Malam setelah pemberian gamamune dihentikan aku sempat panik. Tiba-tiba saja aku cegukan. Itu berlangsung selama berjam-jam yang membuat aku hampir tidak tidur sepanjang malam. Saat itu, aku benar-benar khawatir. Aku takut akan mengalami sesak napas lagi.

Kejadian sama berulang malam berikutnya. Aku kembali mengalami cegukan selama berjam-jam. Cegukanku baru berhenti setelah Puspa menambah bantal di bawah kepalaku sehingga posisi kepalaku sedikit lebih tinggi.

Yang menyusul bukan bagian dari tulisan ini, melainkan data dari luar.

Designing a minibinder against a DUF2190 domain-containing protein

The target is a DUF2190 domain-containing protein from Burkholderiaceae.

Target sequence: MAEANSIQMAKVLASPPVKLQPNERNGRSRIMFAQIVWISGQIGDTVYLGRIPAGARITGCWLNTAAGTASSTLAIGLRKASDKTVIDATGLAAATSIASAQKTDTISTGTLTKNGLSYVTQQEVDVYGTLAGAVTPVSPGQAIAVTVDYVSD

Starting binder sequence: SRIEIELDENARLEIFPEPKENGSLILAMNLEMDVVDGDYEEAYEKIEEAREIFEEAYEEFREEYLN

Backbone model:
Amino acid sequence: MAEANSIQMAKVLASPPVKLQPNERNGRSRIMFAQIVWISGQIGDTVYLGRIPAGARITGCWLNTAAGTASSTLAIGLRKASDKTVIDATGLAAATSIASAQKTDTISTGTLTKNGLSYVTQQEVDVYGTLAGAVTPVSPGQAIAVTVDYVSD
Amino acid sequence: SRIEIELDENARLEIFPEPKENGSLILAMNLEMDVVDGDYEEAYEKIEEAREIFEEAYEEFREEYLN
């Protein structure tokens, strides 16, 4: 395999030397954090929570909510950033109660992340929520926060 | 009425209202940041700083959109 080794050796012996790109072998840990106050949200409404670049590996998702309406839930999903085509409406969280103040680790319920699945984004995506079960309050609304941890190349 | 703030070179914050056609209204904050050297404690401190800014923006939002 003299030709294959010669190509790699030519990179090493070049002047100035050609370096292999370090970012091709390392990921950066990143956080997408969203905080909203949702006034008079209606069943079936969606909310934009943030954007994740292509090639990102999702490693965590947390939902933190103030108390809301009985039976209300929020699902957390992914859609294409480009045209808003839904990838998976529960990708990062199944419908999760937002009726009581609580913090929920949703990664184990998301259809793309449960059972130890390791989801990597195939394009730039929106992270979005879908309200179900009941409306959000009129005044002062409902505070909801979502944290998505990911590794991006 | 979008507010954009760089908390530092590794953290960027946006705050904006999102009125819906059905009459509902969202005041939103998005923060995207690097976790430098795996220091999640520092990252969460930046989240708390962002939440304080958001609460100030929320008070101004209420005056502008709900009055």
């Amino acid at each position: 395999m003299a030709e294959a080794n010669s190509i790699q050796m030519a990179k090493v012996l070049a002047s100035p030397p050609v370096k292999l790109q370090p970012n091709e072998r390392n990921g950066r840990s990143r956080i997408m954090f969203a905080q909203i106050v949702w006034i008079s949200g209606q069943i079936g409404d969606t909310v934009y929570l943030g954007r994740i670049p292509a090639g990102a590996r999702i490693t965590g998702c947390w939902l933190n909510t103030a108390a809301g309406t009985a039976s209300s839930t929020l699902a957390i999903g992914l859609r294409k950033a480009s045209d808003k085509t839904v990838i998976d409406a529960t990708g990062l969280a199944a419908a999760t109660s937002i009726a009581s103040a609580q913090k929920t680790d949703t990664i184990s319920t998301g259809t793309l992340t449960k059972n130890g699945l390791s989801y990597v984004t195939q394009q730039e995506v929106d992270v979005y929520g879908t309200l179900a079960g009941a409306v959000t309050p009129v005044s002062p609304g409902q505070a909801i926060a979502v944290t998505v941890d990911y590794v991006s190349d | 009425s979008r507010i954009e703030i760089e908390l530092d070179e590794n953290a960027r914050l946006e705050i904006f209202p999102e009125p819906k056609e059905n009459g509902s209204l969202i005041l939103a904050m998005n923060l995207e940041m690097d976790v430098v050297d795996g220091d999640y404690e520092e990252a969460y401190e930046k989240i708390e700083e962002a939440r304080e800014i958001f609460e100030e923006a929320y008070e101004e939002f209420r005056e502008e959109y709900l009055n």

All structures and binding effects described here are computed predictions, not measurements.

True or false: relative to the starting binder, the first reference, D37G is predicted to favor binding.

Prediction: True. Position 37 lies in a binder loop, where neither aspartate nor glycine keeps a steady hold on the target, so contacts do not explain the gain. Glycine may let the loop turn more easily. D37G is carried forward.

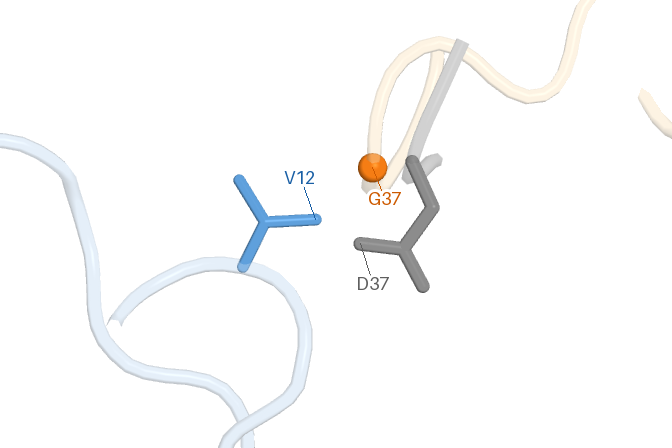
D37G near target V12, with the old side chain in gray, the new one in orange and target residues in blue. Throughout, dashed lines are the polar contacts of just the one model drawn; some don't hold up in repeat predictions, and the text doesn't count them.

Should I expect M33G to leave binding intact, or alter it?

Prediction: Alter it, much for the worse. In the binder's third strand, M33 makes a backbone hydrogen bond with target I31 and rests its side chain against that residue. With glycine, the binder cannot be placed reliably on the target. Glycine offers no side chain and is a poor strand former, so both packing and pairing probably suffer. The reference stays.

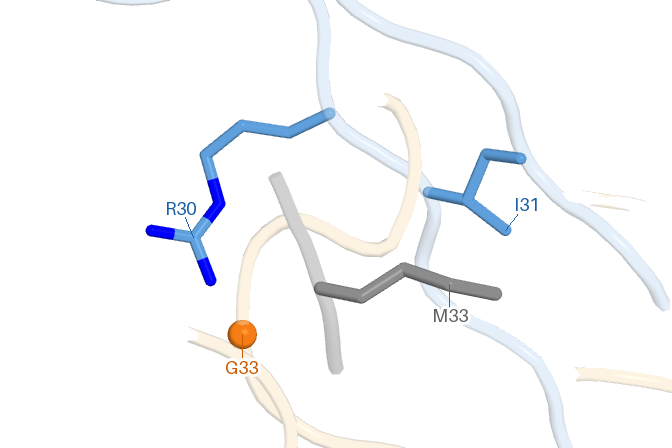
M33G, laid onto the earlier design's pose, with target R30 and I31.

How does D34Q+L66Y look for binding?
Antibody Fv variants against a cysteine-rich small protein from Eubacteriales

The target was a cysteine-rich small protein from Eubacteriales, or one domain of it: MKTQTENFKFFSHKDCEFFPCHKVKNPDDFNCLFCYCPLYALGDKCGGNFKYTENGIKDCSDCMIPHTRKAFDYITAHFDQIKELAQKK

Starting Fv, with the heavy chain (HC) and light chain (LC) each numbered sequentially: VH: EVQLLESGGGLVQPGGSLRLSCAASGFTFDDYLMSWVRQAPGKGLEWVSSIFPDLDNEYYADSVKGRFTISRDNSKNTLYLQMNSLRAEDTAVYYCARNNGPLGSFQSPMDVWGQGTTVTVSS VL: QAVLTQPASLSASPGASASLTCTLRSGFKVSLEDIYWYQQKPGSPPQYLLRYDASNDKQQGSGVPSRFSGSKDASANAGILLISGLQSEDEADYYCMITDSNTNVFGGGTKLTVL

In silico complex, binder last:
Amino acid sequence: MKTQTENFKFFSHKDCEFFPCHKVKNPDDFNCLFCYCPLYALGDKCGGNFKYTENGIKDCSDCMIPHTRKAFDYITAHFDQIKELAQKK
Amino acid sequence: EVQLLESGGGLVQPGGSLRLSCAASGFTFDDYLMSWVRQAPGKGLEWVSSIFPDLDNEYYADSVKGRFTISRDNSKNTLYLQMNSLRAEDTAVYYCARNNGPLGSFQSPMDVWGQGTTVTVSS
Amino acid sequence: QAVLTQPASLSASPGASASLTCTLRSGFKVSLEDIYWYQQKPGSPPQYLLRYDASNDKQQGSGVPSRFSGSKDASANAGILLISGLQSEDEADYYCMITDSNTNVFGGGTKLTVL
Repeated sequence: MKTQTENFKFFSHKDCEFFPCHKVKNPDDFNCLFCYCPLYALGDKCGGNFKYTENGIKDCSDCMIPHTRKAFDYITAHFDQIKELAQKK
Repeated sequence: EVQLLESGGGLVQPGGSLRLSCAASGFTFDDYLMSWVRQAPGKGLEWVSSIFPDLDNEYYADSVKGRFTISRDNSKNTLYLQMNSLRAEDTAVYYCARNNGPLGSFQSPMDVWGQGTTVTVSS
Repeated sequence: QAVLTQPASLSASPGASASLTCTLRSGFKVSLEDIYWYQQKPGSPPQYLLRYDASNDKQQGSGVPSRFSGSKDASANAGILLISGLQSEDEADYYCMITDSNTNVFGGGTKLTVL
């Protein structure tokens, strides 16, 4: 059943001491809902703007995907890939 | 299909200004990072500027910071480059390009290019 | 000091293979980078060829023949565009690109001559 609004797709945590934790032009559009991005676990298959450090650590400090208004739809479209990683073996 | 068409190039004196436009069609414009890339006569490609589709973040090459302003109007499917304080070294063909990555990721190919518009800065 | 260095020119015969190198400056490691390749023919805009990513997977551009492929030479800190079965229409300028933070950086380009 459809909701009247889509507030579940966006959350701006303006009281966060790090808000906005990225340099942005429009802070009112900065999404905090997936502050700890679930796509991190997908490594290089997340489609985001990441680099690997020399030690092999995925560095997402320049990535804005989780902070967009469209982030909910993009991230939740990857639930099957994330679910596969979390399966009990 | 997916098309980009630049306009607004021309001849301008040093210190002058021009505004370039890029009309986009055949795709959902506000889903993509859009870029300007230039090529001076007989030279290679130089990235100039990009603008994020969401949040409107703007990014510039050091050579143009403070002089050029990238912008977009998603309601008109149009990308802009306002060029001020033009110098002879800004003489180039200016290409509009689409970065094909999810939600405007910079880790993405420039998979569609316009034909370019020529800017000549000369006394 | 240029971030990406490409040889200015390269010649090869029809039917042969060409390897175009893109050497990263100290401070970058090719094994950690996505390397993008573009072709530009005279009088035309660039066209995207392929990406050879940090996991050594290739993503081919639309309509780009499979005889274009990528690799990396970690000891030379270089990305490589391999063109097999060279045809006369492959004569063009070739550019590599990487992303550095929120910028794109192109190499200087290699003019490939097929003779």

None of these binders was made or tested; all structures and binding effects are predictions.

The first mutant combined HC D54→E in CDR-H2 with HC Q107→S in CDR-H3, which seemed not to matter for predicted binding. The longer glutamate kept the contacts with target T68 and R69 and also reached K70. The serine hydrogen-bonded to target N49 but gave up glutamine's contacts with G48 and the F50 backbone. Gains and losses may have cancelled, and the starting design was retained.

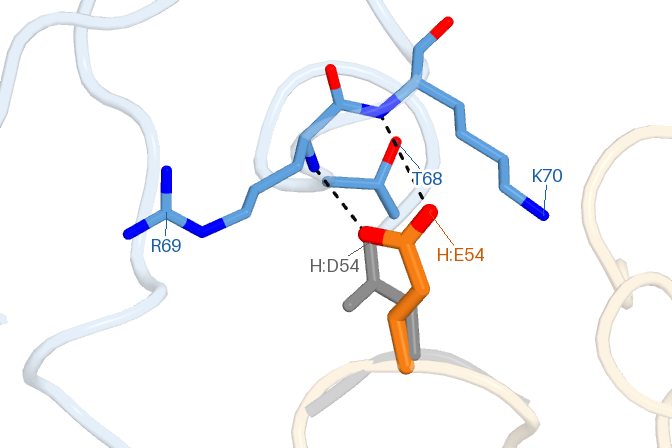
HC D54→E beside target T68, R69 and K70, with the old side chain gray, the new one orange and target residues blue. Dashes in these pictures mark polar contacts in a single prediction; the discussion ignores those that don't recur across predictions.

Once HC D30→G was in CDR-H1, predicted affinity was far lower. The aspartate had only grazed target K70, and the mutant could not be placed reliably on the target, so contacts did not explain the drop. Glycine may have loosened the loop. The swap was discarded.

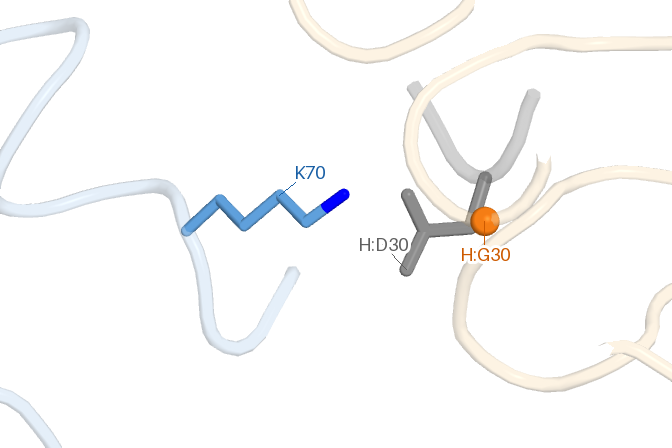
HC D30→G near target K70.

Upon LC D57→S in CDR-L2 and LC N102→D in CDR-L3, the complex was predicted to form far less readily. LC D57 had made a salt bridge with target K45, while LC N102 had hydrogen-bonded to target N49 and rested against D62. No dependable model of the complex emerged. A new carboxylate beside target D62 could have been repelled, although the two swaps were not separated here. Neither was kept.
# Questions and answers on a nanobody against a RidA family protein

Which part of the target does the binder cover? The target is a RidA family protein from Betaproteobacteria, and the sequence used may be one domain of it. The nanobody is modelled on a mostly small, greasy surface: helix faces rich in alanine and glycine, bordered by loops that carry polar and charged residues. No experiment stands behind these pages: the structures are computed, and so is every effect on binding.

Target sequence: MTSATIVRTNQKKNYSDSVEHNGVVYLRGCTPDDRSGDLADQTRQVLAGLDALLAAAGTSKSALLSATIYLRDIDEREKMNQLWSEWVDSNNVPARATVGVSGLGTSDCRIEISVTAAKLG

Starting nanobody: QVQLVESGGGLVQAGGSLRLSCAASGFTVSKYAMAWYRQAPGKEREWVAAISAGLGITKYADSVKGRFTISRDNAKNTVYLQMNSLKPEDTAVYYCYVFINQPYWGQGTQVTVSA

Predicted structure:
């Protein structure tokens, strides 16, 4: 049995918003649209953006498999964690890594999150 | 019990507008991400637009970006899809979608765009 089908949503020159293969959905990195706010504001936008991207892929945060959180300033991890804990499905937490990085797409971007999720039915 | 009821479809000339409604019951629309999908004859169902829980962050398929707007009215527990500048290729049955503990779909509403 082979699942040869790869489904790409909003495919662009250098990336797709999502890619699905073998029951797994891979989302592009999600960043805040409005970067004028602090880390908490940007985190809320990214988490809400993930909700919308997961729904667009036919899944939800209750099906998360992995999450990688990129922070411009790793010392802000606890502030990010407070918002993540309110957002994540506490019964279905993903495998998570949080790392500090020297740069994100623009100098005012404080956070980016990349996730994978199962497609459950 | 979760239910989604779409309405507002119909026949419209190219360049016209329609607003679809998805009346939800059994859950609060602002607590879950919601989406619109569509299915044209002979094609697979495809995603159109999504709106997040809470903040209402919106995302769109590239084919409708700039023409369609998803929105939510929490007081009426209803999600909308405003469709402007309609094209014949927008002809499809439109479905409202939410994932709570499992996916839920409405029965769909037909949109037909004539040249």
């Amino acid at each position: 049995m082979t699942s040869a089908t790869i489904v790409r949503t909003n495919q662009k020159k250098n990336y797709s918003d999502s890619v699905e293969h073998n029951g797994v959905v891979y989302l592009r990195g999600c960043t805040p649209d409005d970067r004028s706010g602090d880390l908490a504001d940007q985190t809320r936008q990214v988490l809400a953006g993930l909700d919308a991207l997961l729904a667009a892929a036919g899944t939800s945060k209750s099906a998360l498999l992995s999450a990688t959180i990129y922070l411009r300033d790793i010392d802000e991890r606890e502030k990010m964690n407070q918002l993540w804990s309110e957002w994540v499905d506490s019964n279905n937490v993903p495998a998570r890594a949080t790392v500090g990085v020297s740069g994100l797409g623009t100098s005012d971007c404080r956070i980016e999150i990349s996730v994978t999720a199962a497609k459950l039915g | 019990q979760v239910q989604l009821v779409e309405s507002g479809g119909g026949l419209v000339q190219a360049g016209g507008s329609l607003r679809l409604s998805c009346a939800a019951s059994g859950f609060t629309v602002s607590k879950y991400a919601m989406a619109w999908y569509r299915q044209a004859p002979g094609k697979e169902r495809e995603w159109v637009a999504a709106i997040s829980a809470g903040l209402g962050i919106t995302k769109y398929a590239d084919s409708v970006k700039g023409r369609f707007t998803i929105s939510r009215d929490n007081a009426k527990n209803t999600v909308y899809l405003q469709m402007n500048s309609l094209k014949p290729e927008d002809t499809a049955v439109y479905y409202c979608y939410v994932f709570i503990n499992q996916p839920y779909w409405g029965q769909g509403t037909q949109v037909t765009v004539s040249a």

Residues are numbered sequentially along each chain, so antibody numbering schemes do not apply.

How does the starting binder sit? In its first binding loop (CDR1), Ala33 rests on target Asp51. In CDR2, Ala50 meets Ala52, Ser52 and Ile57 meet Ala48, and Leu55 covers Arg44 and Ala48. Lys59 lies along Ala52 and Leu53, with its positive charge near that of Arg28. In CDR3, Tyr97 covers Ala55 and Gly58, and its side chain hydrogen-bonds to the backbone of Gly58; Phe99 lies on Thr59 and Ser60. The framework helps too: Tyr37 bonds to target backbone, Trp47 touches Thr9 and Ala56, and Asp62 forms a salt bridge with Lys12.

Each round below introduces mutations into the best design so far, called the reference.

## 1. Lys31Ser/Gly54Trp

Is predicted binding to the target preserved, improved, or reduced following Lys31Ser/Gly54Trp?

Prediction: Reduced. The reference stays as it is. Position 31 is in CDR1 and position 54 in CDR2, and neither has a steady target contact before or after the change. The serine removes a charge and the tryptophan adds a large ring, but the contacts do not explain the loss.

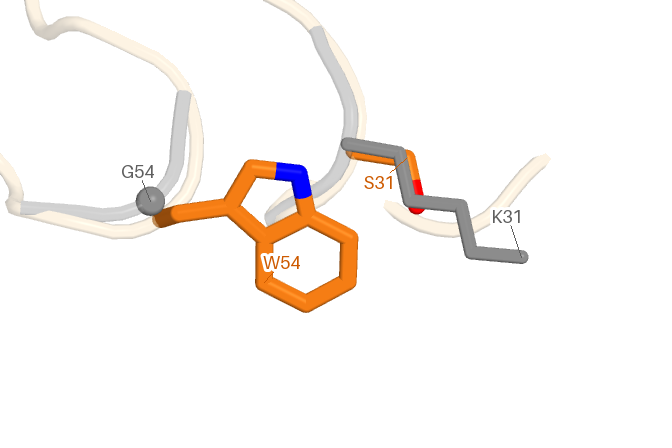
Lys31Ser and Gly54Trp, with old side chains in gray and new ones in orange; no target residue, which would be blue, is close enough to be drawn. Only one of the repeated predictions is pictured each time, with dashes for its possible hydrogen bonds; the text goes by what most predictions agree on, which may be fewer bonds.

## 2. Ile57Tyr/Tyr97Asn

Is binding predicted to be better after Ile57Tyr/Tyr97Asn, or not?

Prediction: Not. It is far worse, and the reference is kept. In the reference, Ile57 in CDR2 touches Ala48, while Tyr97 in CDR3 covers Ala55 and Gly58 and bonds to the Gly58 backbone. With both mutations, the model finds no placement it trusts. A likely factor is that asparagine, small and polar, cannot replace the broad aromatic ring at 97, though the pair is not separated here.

Hingga hari ketujuh, penyakitku masih menjadi misteri sehingga dokter memutuskan melakukan Magnetic Resonance Imaging (MRI). Ini untuk merekam kondisi sumsum tulang belakangku. Hasil MRI ini menurut dokter akan memberi gambaran lebih jelas dibandingkan x-ray biasa maupun CT scan.

Setelah menjalani MRI, aku dipindahkan ke instalasi rawat inap. Sejak hari itu, aku mulai ditangani dr Kemal Ralla, salah satu dokter spesialis saraf terbaik rumah sakit itu. Meski begitu, penyakitku masih tetap menjadi misteri. Itu membuat aku dan Puspa semakin khawatir.

“Mungkin ada infeksi atau tumor,” kata dr Kemal tampak kurang yakin saat aku bertanya kepadanya.

Pemeriksaan lanjutan menunjukkan dua diagnosa itu meleset. Dan tiga hari kemudian, dr Kemal menyampaikan diagnosa baru. Menurutnya, aku kemungkinan mengalami penyempitan syaraf di tulang belakang. Makanya selain fisioterapi untuk merangsang syaraf-syaraf di kakiku, dr Kemal juga meminta aku menjalani terapi oksigen hiperbarik.

Hampir dua pekan aku menjalani terapi oksigen hiperbarik. Akan tetapi, sama sekali tidak ada perubahan yang bisa membuat kekhawatiranku bersama Puspa sedikit berkurang.